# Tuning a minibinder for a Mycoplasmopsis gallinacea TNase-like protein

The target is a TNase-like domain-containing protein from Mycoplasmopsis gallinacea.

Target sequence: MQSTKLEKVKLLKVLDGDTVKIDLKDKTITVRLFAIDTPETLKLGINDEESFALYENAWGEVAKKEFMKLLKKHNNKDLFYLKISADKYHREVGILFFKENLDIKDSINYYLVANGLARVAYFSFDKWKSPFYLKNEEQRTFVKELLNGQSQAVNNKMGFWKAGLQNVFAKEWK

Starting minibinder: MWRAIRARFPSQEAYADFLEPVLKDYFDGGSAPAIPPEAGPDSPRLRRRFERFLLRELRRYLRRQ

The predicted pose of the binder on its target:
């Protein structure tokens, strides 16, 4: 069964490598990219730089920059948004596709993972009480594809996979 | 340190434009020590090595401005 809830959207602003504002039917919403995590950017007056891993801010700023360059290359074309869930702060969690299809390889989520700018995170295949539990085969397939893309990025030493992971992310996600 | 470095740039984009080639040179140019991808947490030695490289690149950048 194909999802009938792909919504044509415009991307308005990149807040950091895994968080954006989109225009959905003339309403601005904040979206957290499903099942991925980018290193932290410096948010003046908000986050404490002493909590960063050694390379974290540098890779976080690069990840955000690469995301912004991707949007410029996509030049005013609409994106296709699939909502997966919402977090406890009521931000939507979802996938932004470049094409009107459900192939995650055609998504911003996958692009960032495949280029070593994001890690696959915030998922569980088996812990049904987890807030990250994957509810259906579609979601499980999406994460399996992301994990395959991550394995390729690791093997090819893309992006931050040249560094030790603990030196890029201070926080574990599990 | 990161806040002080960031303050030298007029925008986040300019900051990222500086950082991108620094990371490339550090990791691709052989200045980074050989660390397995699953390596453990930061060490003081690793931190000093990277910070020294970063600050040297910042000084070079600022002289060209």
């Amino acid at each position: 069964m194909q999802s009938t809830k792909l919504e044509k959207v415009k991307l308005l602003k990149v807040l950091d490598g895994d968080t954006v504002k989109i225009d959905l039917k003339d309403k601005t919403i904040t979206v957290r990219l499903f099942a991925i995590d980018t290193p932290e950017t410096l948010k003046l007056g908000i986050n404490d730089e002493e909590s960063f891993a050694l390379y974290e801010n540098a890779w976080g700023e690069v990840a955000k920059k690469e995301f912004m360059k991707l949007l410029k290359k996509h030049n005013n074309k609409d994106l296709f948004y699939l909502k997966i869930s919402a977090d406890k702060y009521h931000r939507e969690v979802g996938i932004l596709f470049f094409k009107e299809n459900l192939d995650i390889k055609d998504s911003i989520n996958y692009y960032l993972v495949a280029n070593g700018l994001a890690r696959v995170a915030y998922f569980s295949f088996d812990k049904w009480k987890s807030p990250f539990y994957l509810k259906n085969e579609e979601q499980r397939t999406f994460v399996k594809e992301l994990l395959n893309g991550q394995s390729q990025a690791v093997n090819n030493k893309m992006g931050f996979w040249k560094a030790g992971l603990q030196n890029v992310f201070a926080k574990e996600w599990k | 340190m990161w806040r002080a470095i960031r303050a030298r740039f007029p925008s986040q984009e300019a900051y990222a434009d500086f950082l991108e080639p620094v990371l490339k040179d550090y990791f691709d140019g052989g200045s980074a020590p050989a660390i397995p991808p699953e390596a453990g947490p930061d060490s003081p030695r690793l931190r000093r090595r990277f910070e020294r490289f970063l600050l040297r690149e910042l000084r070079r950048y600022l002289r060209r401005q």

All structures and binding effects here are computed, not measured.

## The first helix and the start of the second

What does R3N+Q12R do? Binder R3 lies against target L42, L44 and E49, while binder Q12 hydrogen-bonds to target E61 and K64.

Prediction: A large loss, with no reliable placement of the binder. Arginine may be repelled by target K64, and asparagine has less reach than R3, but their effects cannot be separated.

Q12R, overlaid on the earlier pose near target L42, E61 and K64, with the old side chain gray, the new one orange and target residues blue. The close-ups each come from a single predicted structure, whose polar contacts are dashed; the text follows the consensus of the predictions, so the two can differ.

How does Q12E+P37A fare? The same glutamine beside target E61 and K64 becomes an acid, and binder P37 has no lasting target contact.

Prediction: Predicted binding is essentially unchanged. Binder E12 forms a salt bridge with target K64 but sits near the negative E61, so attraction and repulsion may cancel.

...

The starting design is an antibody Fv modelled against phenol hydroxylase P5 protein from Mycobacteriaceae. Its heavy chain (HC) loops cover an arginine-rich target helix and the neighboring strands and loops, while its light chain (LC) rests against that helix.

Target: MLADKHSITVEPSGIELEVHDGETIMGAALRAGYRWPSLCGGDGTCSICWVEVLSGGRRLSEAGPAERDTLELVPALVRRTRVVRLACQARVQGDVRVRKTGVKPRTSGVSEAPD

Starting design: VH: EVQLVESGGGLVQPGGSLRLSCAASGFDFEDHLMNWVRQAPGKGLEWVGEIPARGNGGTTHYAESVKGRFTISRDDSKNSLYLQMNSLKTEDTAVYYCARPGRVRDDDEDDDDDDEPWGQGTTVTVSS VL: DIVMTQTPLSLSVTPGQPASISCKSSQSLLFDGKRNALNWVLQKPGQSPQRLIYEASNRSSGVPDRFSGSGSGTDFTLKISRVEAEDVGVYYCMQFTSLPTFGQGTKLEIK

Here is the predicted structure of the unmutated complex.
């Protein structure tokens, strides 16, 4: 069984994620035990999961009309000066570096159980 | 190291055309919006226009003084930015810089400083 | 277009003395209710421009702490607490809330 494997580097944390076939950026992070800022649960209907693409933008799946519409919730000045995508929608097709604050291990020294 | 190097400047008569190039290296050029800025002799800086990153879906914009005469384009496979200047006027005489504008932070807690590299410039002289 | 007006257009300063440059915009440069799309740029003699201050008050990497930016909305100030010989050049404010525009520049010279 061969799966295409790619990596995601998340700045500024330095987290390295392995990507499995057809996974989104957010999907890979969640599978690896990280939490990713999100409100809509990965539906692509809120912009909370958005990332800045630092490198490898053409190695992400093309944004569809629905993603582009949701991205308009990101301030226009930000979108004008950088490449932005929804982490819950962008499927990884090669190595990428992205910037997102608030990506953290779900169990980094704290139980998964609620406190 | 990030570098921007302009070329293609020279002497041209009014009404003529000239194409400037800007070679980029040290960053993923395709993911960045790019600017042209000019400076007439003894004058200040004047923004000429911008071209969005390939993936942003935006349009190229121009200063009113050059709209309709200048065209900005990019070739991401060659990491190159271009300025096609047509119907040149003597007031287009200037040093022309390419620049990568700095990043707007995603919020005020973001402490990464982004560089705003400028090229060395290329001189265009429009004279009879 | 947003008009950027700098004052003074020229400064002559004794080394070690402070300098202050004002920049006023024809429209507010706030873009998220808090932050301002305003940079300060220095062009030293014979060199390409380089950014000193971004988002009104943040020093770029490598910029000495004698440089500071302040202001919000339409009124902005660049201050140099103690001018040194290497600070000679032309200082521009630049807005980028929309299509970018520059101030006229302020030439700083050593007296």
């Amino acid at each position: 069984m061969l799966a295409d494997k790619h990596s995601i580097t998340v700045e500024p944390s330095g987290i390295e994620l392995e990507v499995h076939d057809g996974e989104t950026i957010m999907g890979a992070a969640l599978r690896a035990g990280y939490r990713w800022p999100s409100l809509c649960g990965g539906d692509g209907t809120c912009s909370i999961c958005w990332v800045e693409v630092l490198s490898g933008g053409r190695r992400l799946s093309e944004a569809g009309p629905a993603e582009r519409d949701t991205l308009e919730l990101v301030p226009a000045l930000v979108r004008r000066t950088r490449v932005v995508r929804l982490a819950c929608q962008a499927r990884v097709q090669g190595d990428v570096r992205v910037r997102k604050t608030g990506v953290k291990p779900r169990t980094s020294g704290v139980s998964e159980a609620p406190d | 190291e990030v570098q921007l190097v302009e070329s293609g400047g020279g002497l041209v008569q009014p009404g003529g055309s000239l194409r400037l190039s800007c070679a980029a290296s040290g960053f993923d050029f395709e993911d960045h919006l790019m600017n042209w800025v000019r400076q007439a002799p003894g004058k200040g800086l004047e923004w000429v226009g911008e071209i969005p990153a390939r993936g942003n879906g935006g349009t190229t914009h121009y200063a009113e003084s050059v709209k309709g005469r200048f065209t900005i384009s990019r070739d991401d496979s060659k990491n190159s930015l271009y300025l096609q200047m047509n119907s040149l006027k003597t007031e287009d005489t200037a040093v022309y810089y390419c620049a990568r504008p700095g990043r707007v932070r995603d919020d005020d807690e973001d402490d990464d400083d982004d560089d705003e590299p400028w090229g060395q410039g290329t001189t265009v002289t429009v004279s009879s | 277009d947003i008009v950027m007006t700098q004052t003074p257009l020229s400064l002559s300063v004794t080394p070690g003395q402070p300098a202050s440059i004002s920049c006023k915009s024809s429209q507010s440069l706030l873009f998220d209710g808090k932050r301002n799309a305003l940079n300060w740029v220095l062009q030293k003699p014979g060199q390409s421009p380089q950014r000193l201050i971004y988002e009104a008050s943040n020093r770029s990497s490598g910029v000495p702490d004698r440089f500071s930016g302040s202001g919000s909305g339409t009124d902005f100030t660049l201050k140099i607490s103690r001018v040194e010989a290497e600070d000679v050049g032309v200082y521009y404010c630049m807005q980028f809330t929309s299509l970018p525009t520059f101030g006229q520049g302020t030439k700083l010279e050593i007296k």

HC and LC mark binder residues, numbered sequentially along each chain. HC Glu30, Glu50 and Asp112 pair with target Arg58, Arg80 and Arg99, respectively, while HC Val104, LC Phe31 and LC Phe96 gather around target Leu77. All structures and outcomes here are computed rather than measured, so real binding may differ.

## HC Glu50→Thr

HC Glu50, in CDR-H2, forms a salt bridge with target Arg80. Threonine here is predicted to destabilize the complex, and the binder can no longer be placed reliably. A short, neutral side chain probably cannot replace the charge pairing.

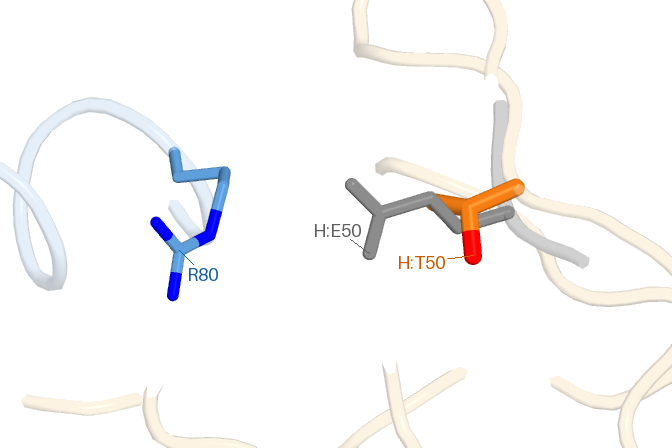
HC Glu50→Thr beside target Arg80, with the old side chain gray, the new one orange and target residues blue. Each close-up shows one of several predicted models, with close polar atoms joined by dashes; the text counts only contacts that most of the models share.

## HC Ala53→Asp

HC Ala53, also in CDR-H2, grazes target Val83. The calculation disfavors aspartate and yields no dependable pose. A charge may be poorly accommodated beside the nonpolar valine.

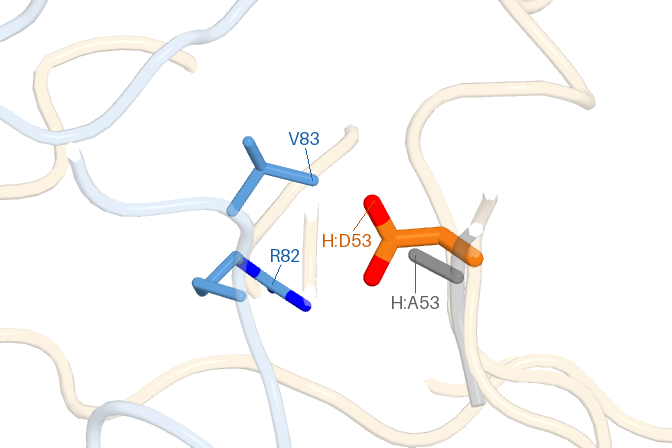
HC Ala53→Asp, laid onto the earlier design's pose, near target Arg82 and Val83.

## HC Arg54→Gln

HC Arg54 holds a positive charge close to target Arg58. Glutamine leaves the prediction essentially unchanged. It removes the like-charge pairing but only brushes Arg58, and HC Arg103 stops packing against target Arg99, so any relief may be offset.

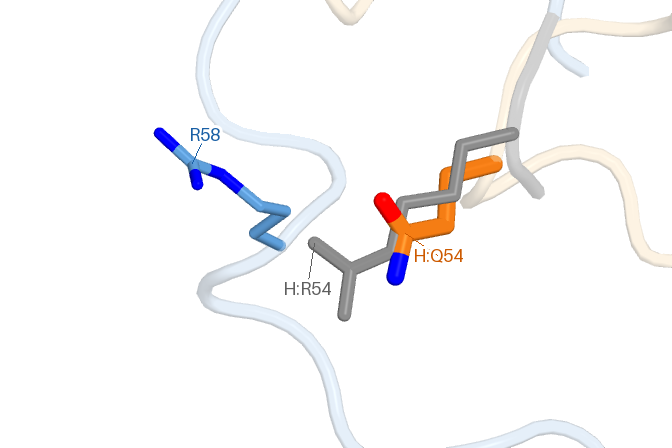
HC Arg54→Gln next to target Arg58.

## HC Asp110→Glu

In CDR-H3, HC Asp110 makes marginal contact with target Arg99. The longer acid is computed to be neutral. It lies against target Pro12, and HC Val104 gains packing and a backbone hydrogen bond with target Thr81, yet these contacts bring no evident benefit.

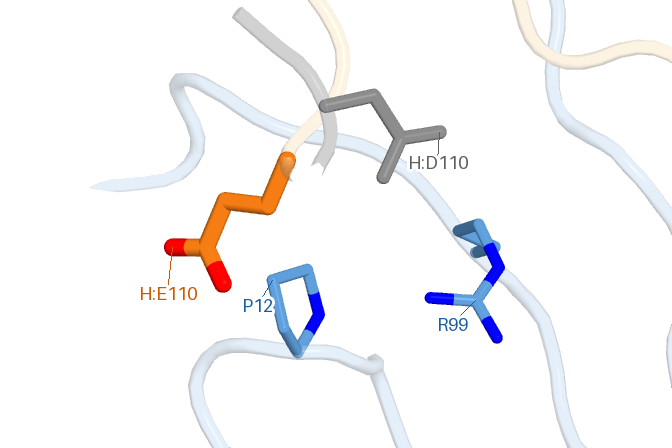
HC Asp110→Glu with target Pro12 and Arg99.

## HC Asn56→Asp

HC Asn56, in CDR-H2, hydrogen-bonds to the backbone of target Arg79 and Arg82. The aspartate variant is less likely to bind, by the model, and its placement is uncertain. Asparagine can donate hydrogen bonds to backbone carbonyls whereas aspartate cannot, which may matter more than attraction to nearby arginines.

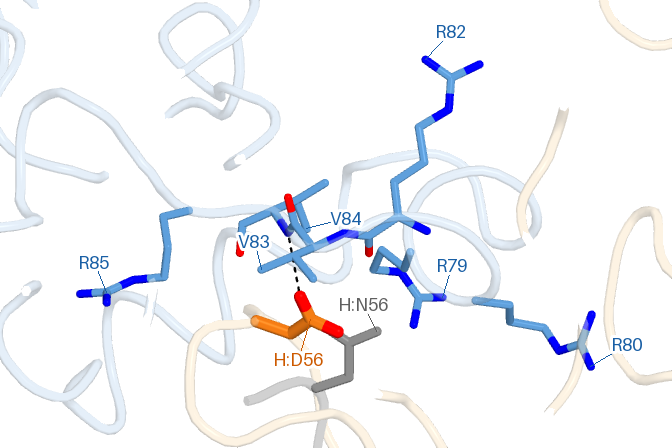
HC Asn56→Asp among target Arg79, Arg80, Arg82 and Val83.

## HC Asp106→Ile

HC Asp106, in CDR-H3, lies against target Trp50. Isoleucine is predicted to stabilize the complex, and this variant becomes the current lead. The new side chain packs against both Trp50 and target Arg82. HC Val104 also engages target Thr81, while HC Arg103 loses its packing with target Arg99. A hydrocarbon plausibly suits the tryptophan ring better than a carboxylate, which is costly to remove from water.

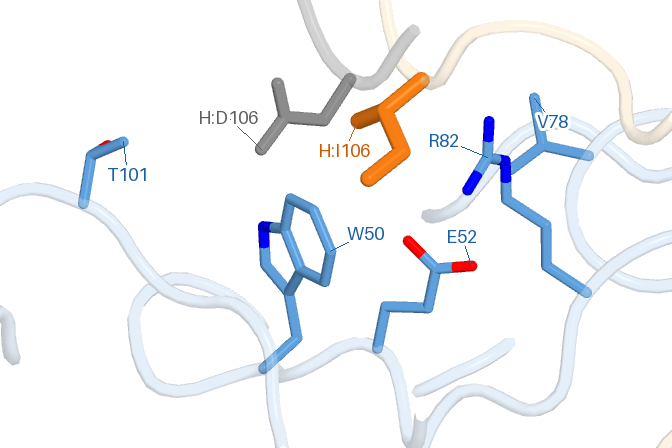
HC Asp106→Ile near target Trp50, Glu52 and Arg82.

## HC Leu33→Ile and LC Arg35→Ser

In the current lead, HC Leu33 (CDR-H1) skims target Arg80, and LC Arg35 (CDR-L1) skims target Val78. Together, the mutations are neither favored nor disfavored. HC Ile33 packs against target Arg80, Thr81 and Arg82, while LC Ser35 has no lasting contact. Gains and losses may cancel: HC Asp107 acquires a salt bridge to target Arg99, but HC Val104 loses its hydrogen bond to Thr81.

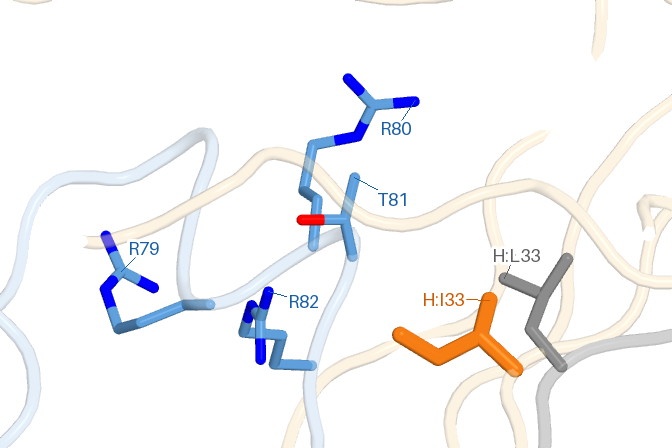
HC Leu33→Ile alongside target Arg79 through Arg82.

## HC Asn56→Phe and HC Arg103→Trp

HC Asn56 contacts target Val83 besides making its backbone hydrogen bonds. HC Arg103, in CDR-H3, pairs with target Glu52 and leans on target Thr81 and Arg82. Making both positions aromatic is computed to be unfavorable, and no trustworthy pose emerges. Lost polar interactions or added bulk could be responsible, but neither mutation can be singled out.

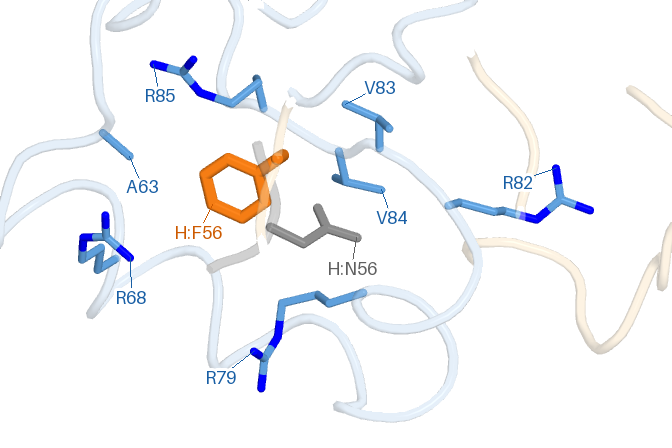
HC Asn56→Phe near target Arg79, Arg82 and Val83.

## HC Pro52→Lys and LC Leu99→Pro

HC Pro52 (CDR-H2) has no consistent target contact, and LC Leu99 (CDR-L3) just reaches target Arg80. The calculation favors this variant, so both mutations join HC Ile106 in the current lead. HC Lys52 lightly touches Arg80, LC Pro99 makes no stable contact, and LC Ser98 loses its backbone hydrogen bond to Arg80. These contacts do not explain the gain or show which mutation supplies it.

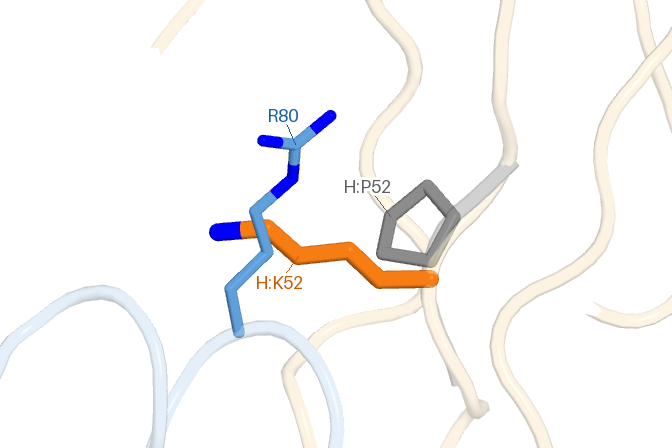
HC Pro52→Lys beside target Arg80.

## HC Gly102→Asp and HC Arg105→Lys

▶ [DESCRIPTION OF THE TASK]: In the entries above, find the line containing "HC Leu33→Ile alongside" and the line containing "## HC Gly102→Asp and HC Arg105→Lys"; give again exactly those two lines and every line between them, minus the pictures.

▶ [EXERCISE OUTPUT]:
HC Leu33→Ile alongside target Arg79 through Arg82.

## HC Asn56→Phe and HC Arg103→Trp

HC Asn56 contacts target Val83 besides making its backbone hydrogen bonds. HC Arg103, in CDR-H3, pairs with target Glu52 and leans on target Thr81 and Arg82. Making both positions aromatic is computed to be unfavorable, and no trustworthy pose emerges. Lost polar interactions or added bulk could be responsible, but neither mutation can be singled out.

HC Asn56→Phe near target Arg79, Arg82 and Val83.

## HC Pro52→Lys and LC Leu99→Pro

HC Pro52 (CDR-H2) has no consistent target contact, and LC Leu99 (CDR-L3) just reaches target Arg80. The calculation favors this variant, so both mutations join HC Ile106 in the current lead. HC Lys52 lightly touches Arg80, LC Pro99 makes no stable contact, and LC Ser98 loses its backbone hydrogen bond to Arg80. These contacts do not explain the gain or show which mutation supplies it.

HC Pro52→Lys beside target Arg80.

## HC Gly102→Asp and HC Arg105→Lys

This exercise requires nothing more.